Taking the line that contains "Glutamate 4 to phenylalanine, overlaid" as the start and the last line of the data as the end, repeat exactly every line in that span, but no pictures.

DATA FOR ANALYSIS:
++++++++++
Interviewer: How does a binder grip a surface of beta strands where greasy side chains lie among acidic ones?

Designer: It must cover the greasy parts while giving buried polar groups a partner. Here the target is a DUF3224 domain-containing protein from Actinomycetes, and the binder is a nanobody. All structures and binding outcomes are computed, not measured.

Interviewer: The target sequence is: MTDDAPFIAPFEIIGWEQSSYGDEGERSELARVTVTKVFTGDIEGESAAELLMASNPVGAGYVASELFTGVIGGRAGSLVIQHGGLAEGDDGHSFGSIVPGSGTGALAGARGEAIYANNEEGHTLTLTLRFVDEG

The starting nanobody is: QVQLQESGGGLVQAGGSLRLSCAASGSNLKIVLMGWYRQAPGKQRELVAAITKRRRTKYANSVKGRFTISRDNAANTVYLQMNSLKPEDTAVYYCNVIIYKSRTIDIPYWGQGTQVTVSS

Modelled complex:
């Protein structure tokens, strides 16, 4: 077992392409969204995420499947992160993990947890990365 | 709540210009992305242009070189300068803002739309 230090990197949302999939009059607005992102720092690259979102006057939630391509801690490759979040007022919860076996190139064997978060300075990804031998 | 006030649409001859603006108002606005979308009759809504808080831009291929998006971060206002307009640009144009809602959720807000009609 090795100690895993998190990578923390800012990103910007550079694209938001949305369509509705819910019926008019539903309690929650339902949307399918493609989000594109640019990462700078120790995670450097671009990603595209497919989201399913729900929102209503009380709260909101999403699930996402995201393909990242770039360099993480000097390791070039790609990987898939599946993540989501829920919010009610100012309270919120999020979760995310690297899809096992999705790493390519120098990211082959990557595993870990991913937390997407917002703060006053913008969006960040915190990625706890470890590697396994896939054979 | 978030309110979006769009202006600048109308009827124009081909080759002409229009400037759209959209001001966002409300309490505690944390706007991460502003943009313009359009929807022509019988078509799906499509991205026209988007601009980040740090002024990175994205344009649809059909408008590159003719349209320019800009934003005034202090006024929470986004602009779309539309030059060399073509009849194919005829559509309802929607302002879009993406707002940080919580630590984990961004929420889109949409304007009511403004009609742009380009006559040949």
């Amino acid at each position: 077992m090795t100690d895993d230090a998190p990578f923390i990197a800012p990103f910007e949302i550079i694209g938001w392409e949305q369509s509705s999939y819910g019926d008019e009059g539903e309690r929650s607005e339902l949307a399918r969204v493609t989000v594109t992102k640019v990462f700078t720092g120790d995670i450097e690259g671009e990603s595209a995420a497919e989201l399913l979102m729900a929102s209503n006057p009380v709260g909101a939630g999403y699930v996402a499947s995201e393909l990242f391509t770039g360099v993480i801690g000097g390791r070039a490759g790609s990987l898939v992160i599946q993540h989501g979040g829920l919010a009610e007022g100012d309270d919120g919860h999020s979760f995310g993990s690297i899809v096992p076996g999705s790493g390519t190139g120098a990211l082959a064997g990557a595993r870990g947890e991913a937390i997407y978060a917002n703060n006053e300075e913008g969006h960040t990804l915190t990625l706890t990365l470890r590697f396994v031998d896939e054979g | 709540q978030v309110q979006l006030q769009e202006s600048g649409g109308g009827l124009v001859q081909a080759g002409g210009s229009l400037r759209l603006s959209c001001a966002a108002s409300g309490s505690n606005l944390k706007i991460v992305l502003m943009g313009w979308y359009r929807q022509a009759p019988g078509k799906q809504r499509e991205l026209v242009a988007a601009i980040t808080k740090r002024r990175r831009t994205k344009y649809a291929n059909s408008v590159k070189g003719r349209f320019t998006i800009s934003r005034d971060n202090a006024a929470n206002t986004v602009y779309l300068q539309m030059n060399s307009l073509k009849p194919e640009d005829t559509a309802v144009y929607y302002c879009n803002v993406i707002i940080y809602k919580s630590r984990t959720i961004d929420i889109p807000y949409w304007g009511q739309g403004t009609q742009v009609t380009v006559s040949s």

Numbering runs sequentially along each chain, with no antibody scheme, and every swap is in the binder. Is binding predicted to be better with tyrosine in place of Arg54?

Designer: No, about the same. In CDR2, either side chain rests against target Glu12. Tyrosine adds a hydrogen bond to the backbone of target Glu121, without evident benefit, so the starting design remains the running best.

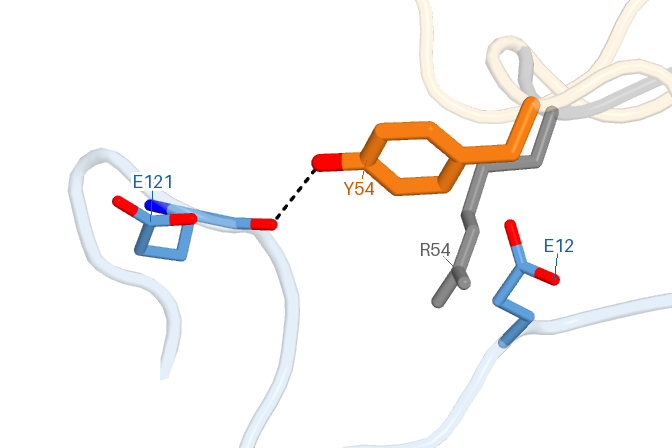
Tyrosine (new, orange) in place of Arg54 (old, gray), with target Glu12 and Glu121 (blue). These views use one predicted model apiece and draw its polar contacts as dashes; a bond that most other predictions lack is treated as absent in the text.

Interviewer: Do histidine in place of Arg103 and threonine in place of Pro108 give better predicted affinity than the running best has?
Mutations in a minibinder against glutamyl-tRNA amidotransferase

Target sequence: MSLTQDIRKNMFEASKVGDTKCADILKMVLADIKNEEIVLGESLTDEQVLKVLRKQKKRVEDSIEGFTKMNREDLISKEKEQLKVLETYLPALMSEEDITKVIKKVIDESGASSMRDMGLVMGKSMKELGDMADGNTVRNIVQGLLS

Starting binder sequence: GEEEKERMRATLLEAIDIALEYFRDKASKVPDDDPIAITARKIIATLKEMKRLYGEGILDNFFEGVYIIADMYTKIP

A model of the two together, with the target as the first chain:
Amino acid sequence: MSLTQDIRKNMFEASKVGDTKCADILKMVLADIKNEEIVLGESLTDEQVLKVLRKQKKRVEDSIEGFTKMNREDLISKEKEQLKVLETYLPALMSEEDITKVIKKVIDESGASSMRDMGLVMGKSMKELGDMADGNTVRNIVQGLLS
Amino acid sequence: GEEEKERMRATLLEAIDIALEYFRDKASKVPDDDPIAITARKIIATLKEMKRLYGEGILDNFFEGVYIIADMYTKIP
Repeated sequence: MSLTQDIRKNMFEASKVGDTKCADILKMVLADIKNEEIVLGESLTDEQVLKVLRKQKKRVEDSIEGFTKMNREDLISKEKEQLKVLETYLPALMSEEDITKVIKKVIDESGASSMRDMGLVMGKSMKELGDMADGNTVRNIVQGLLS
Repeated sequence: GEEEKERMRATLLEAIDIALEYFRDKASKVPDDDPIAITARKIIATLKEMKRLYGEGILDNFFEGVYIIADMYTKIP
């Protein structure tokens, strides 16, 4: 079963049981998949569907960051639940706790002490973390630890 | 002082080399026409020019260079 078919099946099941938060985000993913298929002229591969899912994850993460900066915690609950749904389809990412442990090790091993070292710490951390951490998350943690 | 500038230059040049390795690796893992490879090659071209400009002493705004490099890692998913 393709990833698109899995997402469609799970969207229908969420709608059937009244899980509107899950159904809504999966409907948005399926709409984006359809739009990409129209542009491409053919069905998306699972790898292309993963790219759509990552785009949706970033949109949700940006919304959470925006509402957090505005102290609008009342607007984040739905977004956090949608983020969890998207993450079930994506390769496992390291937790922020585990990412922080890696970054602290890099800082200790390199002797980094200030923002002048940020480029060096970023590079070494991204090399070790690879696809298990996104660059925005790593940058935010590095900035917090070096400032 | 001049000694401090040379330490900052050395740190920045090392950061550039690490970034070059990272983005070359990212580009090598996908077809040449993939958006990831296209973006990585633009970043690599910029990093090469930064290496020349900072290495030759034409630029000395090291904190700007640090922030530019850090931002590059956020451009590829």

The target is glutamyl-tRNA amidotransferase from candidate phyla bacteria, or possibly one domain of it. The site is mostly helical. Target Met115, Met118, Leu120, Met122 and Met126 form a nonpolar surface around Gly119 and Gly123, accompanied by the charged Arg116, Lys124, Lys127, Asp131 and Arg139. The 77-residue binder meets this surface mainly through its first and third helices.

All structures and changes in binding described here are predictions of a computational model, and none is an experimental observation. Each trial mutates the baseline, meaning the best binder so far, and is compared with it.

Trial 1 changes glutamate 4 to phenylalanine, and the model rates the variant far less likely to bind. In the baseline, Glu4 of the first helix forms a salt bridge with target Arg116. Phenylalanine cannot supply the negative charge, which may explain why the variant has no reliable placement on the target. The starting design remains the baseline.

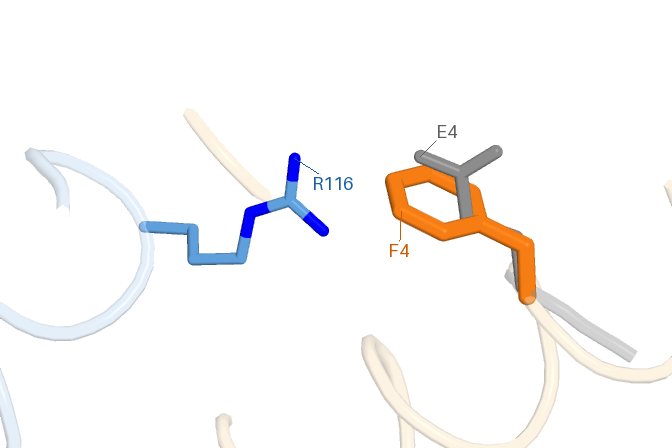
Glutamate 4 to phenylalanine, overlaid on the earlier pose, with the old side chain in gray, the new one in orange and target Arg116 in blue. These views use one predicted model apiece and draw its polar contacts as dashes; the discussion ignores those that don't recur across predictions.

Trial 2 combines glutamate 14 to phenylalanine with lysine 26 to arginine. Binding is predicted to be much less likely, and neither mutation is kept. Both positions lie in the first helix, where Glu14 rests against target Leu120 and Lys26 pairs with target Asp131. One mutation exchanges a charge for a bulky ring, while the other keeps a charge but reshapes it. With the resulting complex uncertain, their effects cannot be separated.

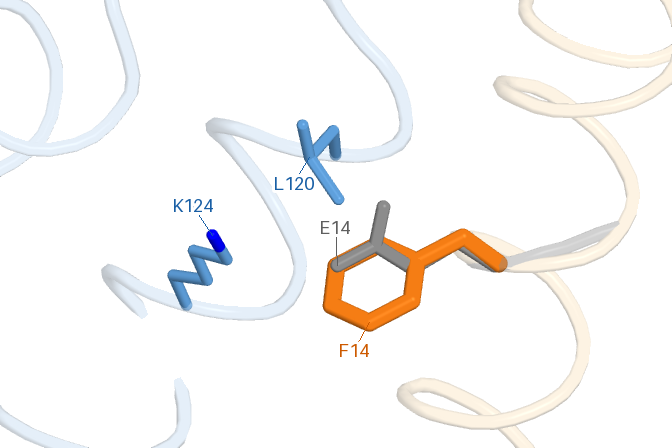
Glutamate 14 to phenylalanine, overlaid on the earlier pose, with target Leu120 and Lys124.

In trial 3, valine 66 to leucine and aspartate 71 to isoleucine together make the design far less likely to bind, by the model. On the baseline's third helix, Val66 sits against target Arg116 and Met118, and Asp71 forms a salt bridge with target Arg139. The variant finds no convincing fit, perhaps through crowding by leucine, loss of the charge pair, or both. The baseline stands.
++++++++++
RESPONSE TO THIS TASK:
Glutamate 4 to phenylalanine, overlaid on the earlier pose, with the old side chain in gray, the new one in orange and target Arg116 in blue. These views use one predicted model apiece and draw its polar contacts as dashes; the discussion ignores those that don't recur across predictions.

Trial 2 combines glutamate 14 to phenylalanine with lysine 26 to arginine. Binding is predicted to be much less likely, and neither mutation is kept. Both positions lie in the first helix, where Glu14 rests against target Leu120 and Lys26 pairs with target Asp131. One mutation exchanges a charge for a bulky ring, while the other keeps a charge but reshapes it. With the resulting complex uncertain, their effects cannot be separated.

Glutamate 14 to phenylalanine, overlaid on the earlier pose, with target Leu120 and Lys124.

In trial 3, valine 66 to leucine and aspartate 71 to isoleucine together make the design far less likely to bind, by the model. On the baseline's third helix, Val66 sits against target Arg116 and Met118, and Asp71 forms a salt bridge with target Arg139. The variant finds no convincing fit, perhaps through crowding by leucine, loss of the charge pair, or both. The baseline stands.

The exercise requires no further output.